Но тут, рассекая безнадёгу воплями транзистора, появляется на бережку «меж; Сурнихой и Опарихой» невесть откуда взявшаяся кодла молодецки сложенных «туристов» в разноцветных плавках; они поют: «Я люблю тебя, жизнь, что само по себе и не ново!» – открывая Астафьеву новый фронт работ. И Астафьев разворачивает повествование ко второй части, замечая не без досадливой брезгливости: «Летит чёрное перо».
Переформировывая действующие силы для второго противостояния, Астафьев отводит их на исходные позиции. И природу, и человека. Возвращает в состояние, когда они ещё не были покалечены в первых стычках.
Природа, освобождаясь от пут и крючков, возвращается к растительной невозмутимости. Стебелёк подпирает чашечку цветка, в чашечке мерцает поднятая из мёрзлой глубины земли тоненькая прозрачная ледышка. Вот нагреет её солнышко, и ледышка обернётся в каплю…
В каплю! – радостно рифмуется в нашем читательском подсознании.
Человек же отступает в детство.
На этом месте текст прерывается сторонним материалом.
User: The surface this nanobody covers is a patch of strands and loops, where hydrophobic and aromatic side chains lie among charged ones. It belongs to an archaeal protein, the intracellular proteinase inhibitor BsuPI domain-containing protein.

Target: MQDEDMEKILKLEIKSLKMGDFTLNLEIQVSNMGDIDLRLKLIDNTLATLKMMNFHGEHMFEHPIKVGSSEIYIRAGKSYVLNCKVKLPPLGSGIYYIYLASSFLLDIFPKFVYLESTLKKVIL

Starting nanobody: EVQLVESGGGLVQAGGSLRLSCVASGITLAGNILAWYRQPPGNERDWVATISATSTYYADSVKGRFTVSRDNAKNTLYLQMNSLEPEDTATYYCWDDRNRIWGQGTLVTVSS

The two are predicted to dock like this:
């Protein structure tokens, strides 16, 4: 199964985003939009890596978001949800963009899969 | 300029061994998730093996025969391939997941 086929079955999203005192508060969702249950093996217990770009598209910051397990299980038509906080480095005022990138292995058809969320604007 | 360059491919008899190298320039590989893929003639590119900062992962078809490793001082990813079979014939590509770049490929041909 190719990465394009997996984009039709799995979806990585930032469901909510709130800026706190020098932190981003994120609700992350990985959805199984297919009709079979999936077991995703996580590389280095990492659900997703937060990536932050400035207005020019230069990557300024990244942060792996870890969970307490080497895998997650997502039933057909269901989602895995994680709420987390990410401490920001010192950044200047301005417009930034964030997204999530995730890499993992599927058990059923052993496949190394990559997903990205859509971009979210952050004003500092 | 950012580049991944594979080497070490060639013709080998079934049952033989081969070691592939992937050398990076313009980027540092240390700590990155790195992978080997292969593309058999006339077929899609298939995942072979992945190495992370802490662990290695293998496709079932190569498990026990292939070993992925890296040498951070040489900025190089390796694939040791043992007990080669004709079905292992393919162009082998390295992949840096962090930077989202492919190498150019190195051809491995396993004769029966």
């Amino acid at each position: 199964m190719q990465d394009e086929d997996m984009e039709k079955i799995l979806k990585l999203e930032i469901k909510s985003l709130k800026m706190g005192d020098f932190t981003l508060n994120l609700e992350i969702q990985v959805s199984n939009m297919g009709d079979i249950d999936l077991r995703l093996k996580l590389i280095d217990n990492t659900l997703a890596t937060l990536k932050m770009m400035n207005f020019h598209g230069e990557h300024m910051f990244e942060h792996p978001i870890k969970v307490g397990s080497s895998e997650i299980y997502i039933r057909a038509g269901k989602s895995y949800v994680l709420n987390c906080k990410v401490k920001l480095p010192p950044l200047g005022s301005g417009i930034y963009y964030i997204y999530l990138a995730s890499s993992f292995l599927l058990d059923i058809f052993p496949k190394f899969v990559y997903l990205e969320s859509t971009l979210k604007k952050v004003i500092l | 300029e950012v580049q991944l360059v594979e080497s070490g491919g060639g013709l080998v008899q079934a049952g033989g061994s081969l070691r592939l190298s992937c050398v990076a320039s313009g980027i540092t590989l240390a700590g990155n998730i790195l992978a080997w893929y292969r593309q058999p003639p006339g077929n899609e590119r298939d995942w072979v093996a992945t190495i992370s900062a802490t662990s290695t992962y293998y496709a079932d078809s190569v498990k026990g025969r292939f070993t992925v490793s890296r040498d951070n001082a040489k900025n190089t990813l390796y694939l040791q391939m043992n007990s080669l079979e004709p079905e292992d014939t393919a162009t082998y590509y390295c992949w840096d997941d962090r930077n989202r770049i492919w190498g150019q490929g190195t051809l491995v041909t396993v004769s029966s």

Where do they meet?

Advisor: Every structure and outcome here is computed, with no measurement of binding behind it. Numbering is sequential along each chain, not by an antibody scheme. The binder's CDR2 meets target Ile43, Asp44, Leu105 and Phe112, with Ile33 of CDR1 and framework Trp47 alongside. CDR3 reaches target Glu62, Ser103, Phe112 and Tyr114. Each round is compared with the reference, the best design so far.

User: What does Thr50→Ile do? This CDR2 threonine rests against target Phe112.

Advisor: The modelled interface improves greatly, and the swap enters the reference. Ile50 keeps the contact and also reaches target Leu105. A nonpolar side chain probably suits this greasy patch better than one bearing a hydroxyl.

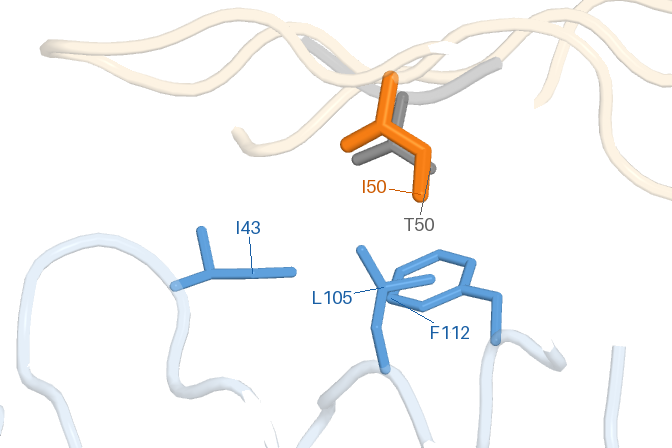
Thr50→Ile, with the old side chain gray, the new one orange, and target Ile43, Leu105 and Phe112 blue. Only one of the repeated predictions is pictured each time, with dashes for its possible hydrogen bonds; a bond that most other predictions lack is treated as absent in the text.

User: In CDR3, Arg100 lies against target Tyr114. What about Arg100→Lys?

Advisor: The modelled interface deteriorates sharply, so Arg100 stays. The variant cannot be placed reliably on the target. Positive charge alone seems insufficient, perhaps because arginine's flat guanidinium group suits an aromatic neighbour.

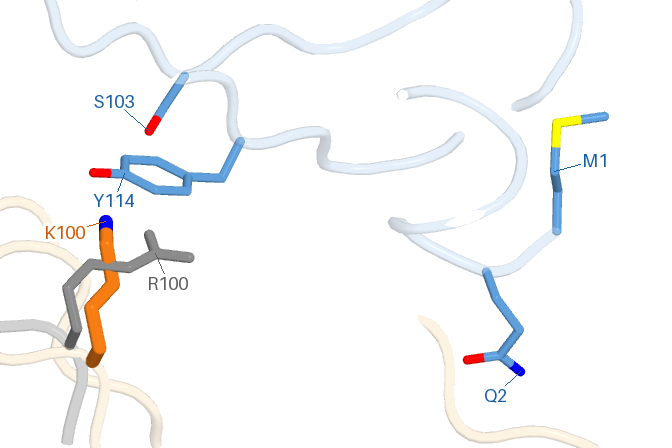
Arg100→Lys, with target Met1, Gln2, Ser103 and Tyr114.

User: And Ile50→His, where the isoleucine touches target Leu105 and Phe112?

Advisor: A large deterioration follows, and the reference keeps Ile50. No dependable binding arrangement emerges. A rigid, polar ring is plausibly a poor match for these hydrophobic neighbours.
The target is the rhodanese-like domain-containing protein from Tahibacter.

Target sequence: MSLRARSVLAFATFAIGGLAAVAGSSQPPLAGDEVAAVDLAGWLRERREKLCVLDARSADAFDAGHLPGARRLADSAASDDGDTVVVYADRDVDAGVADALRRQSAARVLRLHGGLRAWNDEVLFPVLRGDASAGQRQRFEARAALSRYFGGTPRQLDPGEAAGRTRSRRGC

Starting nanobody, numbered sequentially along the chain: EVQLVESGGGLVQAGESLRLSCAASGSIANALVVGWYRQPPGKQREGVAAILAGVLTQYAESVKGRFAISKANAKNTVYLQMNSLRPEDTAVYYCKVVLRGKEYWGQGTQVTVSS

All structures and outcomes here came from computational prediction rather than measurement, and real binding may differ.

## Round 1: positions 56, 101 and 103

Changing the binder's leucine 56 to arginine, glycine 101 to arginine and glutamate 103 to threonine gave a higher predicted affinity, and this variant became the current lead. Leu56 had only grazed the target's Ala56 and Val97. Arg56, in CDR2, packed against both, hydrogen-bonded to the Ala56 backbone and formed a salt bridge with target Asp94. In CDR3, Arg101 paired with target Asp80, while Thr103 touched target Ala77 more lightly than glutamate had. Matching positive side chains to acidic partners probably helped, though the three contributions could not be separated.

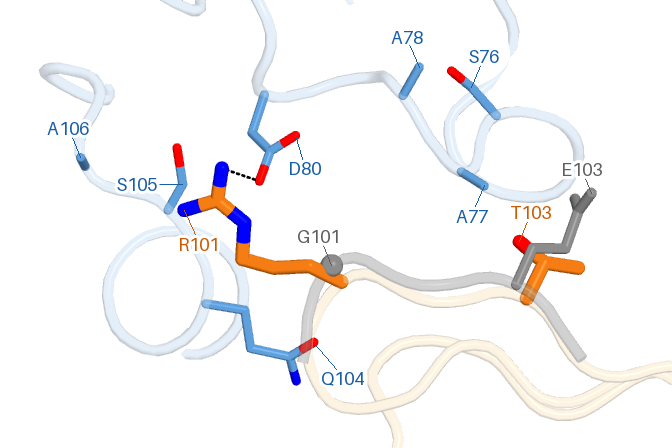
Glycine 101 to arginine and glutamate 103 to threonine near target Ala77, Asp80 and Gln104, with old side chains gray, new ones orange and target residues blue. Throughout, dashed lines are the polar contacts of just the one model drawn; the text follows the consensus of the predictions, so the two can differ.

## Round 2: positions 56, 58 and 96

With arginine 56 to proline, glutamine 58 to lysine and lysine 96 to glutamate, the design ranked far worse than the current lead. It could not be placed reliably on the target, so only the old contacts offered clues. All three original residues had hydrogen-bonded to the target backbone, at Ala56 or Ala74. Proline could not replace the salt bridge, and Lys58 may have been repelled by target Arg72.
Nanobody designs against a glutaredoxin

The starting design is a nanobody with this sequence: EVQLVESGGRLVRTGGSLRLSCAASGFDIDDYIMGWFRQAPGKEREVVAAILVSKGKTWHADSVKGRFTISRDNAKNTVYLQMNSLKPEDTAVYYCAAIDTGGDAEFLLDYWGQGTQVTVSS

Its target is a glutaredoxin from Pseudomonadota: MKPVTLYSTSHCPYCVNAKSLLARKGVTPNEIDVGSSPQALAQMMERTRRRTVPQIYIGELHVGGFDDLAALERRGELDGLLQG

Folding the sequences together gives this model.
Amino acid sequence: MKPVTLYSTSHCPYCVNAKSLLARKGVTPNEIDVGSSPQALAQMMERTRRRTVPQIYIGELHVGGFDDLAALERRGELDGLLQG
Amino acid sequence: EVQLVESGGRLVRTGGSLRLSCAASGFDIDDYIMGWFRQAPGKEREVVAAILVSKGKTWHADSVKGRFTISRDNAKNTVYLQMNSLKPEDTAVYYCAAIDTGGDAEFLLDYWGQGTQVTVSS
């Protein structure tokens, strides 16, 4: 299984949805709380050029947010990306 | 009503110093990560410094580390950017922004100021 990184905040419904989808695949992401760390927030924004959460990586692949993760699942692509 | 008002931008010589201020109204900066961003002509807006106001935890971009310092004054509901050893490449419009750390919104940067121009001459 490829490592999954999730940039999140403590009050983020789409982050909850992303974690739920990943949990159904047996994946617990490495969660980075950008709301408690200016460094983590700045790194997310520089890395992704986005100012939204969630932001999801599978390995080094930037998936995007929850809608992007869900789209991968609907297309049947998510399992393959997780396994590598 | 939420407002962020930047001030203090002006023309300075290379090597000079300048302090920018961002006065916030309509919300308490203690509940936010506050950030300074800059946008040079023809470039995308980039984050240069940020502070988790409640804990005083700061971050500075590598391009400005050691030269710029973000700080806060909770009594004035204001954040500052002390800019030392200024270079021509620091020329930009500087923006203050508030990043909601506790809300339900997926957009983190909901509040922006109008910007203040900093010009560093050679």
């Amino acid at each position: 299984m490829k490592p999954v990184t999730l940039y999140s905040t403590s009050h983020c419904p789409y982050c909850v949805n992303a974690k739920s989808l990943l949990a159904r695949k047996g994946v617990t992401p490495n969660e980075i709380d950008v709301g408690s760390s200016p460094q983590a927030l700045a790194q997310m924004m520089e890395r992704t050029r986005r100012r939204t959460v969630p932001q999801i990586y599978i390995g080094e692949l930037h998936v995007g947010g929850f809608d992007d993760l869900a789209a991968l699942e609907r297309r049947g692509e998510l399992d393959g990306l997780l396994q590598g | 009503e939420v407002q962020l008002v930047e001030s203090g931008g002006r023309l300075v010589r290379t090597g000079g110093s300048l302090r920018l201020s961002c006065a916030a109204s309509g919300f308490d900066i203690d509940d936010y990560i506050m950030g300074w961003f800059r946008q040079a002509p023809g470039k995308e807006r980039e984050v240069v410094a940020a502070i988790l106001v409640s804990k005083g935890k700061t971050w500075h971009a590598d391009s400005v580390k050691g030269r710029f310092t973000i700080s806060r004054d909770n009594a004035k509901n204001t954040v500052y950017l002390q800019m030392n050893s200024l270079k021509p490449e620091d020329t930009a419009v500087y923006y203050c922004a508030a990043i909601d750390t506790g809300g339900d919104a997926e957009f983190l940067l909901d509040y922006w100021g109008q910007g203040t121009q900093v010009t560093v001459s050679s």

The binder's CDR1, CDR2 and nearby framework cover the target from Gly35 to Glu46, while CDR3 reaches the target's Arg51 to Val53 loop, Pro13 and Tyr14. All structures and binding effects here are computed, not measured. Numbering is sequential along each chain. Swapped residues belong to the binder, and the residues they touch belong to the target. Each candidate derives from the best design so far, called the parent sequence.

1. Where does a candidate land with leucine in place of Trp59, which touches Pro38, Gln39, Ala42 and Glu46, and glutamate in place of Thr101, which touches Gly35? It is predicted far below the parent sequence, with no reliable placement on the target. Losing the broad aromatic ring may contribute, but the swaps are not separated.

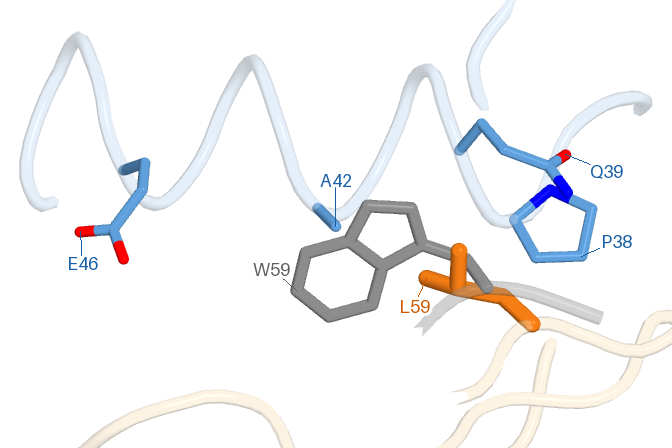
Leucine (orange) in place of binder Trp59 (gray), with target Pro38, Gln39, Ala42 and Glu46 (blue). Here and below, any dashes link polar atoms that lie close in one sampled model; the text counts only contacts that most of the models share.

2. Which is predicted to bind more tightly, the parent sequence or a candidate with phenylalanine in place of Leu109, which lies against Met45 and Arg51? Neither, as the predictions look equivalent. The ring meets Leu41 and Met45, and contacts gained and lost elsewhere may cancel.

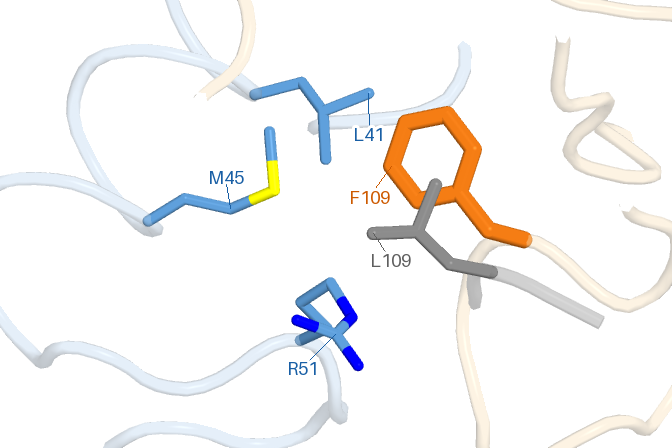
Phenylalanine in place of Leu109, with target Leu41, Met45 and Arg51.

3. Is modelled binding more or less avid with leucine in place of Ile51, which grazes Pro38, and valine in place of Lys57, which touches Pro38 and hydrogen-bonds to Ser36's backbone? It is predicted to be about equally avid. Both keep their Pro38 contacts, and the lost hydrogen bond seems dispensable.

Аким, хорошо знакомый нам по мелям рыбной ловли и глубине чушанских колдобин, предстаёт подростком, мальчиком в ряду братьев-сестёр и в общении с матерью.
Виртуозно описанная фигурка матери замыкает этот союз нетронутой природы и не тронувшегося духом человека. Девочка-долганка, певшая артельные песенки и весело рожавшая от кого понравится, – погибает от последствий аборта; она страдает телом, но не духом, и отходит счастливая, так и не поняв, что с ней (и за что) происходит.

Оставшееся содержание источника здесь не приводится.